What you should do: Only the lines of the data holding the string "plausible" need to be returned.

Stored records:
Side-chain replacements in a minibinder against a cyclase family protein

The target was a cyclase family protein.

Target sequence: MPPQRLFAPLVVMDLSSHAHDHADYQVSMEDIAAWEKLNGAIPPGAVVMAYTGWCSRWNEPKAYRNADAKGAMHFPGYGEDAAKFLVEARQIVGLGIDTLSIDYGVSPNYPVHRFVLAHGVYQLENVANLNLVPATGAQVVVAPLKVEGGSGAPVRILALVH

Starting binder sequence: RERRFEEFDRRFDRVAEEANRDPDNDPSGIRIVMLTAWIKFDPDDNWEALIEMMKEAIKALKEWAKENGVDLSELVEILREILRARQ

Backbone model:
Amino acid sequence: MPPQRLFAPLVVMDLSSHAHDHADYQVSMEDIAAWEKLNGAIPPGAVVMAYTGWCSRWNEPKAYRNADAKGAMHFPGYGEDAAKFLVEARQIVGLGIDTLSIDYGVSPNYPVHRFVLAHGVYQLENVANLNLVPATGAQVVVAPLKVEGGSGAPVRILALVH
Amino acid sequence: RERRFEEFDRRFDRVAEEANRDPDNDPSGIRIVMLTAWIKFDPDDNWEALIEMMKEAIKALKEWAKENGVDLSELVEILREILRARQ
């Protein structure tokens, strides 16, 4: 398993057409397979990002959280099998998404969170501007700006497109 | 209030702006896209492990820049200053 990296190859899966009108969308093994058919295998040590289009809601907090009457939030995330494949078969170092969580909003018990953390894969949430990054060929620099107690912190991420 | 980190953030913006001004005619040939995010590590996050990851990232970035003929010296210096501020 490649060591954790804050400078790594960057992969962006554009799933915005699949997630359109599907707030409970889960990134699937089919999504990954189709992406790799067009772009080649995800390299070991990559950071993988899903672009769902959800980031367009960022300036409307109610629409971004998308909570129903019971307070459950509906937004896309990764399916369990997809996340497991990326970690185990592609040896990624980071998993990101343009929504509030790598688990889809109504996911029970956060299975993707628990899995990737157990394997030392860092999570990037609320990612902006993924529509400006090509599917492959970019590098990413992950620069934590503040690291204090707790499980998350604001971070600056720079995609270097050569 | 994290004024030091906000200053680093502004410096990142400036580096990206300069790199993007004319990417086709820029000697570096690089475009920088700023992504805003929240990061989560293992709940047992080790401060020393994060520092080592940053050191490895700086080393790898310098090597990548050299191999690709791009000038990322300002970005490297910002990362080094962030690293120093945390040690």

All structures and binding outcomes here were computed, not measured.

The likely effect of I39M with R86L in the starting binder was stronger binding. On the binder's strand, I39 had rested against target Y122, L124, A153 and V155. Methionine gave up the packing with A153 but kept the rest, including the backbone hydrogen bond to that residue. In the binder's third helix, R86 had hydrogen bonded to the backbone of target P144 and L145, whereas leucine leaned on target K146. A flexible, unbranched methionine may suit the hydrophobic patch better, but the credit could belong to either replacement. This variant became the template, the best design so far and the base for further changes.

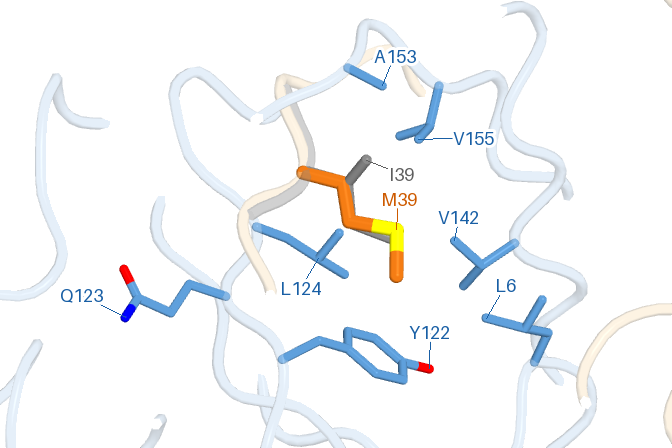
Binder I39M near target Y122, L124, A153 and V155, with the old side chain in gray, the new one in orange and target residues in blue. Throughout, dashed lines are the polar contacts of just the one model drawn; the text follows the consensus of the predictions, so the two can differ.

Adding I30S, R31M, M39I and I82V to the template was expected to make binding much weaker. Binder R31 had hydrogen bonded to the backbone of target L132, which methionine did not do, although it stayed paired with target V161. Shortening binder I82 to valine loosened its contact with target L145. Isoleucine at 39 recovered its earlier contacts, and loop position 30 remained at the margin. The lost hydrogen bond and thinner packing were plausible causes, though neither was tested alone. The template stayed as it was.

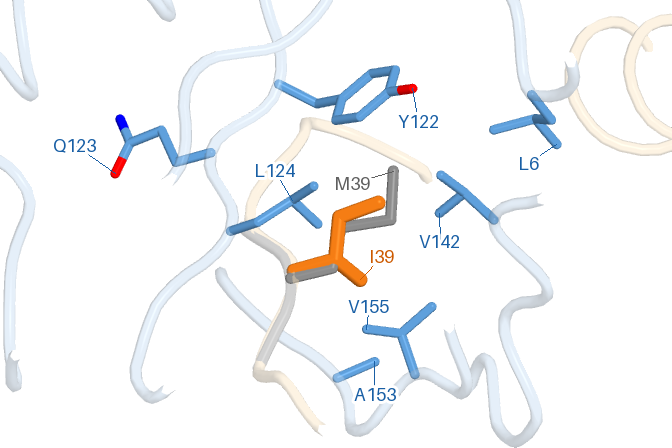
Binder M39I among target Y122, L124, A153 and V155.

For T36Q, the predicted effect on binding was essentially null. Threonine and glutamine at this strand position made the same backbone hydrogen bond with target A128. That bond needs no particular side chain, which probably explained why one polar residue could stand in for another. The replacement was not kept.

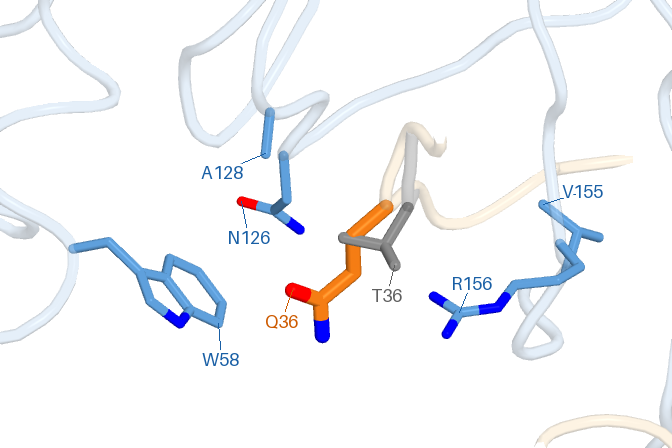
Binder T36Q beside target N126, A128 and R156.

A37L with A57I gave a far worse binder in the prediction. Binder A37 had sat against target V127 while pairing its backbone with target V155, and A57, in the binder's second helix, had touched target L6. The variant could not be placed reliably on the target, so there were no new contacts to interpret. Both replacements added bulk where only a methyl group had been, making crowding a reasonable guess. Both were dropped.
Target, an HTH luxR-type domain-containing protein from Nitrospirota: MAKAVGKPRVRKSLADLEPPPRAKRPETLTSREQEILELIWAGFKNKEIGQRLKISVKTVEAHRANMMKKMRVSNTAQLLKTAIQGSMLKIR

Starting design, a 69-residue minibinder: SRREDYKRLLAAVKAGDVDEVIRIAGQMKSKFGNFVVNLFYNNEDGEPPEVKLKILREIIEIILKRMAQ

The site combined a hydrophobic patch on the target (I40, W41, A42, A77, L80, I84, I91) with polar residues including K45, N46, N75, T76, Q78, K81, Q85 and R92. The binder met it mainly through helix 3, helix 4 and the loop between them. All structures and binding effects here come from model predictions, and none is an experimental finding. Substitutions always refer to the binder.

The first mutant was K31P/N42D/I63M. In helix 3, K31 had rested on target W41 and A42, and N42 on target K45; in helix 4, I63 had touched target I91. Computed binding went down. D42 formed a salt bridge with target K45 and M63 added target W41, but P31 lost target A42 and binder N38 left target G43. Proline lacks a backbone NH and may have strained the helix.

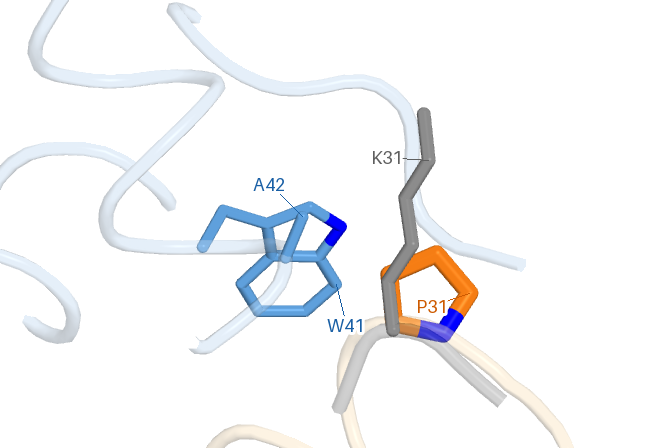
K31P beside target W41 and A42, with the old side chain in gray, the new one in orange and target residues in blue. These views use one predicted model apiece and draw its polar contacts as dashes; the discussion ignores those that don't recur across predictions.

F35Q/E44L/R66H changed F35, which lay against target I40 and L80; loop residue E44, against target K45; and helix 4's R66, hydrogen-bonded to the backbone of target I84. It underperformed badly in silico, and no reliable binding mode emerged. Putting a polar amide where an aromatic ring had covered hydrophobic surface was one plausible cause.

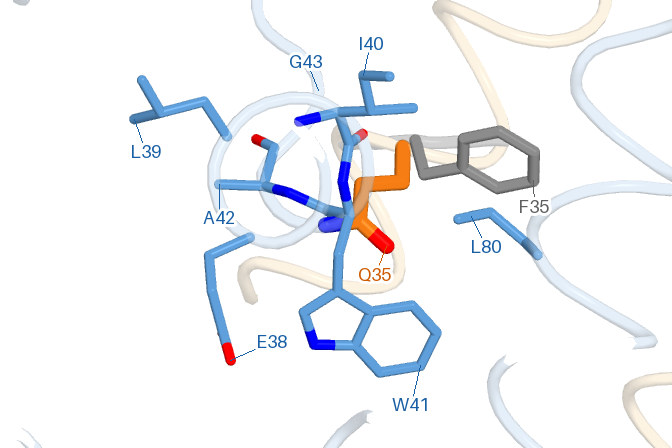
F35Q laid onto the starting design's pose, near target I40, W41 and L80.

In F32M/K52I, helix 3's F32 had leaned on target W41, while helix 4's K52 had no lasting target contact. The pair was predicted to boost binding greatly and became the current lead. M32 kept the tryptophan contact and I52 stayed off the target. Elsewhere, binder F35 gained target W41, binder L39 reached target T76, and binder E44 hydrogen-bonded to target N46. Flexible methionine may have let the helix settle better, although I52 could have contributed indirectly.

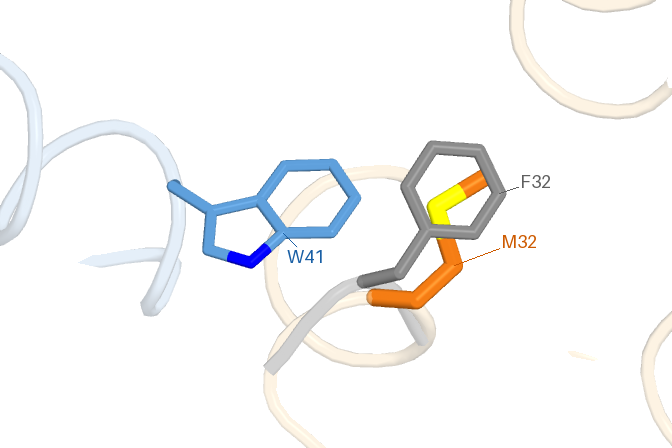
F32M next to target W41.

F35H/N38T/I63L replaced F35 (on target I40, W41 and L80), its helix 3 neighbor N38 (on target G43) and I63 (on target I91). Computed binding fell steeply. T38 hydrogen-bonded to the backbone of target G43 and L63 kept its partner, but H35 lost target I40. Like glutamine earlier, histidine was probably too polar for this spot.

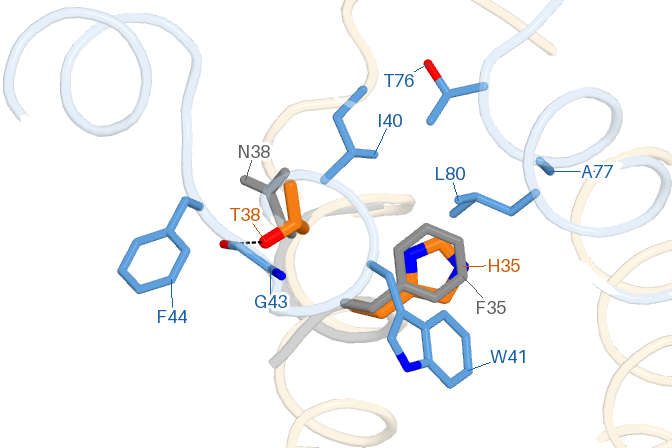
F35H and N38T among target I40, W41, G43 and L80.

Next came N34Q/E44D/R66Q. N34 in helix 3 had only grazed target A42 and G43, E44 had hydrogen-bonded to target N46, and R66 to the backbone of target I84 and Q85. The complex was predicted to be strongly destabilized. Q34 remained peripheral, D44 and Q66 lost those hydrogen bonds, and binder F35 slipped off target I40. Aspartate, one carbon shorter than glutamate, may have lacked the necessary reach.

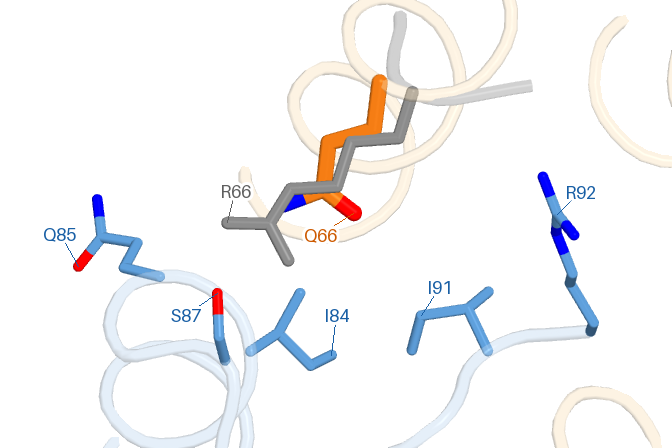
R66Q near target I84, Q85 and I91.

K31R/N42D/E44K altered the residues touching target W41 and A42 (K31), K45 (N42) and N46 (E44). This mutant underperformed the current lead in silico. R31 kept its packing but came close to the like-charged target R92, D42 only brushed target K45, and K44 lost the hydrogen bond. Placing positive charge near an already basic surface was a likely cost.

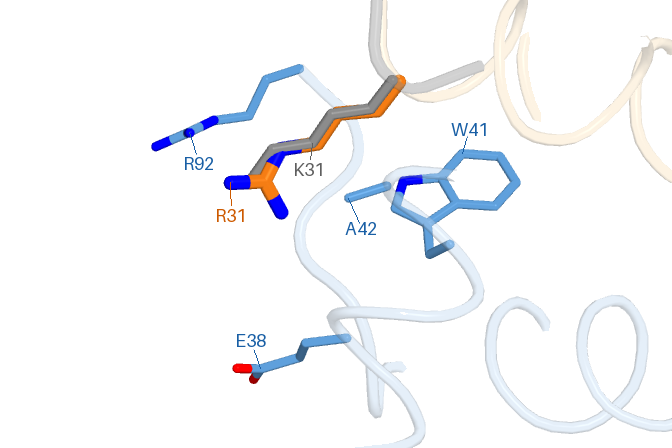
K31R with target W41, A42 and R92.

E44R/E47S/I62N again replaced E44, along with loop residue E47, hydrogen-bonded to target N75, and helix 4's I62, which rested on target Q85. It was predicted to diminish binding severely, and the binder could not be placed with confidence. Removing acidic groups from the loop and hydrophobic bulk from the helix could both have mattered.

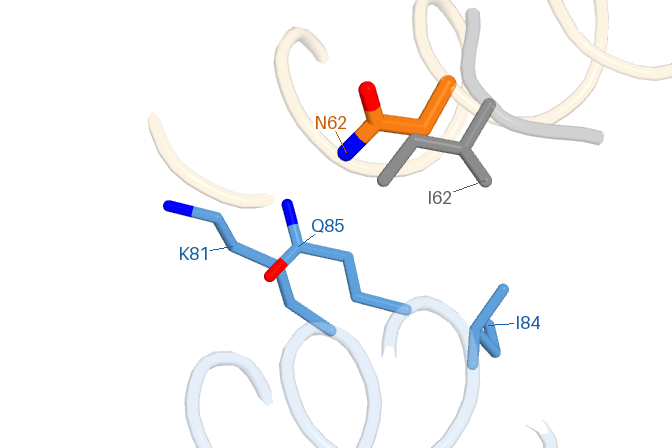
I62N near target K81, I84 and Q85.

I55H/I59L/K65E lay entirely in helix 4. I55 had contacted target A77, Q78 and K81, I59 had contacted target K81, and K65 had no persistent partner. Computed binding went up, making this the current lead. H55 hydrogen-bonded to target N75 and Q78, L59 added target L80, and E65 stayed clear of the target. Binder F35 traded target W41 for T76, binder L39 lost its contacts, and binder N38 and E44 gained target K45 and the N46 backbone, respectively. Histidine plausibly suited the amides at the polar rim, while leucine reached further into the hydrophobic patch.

Reply to the exercise:
Adding I30S, R31M, M39I and I82V to the template was expected to make binding much weaker. Binder R31 had hydrogen bonded to the backbone of target L132, which methionine did not do, although it stayed paired with target V161. Shortening binder I82 to valine loosened its contact with target L145. Isoleucine at 39 recovered its earlier contacts, and loop position 30 remained at the margin. The lost hydrogen bond and thinner packing were plausible causes, though neither was tested alone. The template stayed as it was.
F35Q/E44L/R66H changed F35, which lay against target I40 and L80; loop residue E44, against target K45; and helix 4's R66, hydrogen-bonded to the backbone of target I84. It underperformed badly in silico, and no reliable binding mode emerged. Putting a polar amide where an aromatic ring had covered hydrophobic surface was one plausible cause.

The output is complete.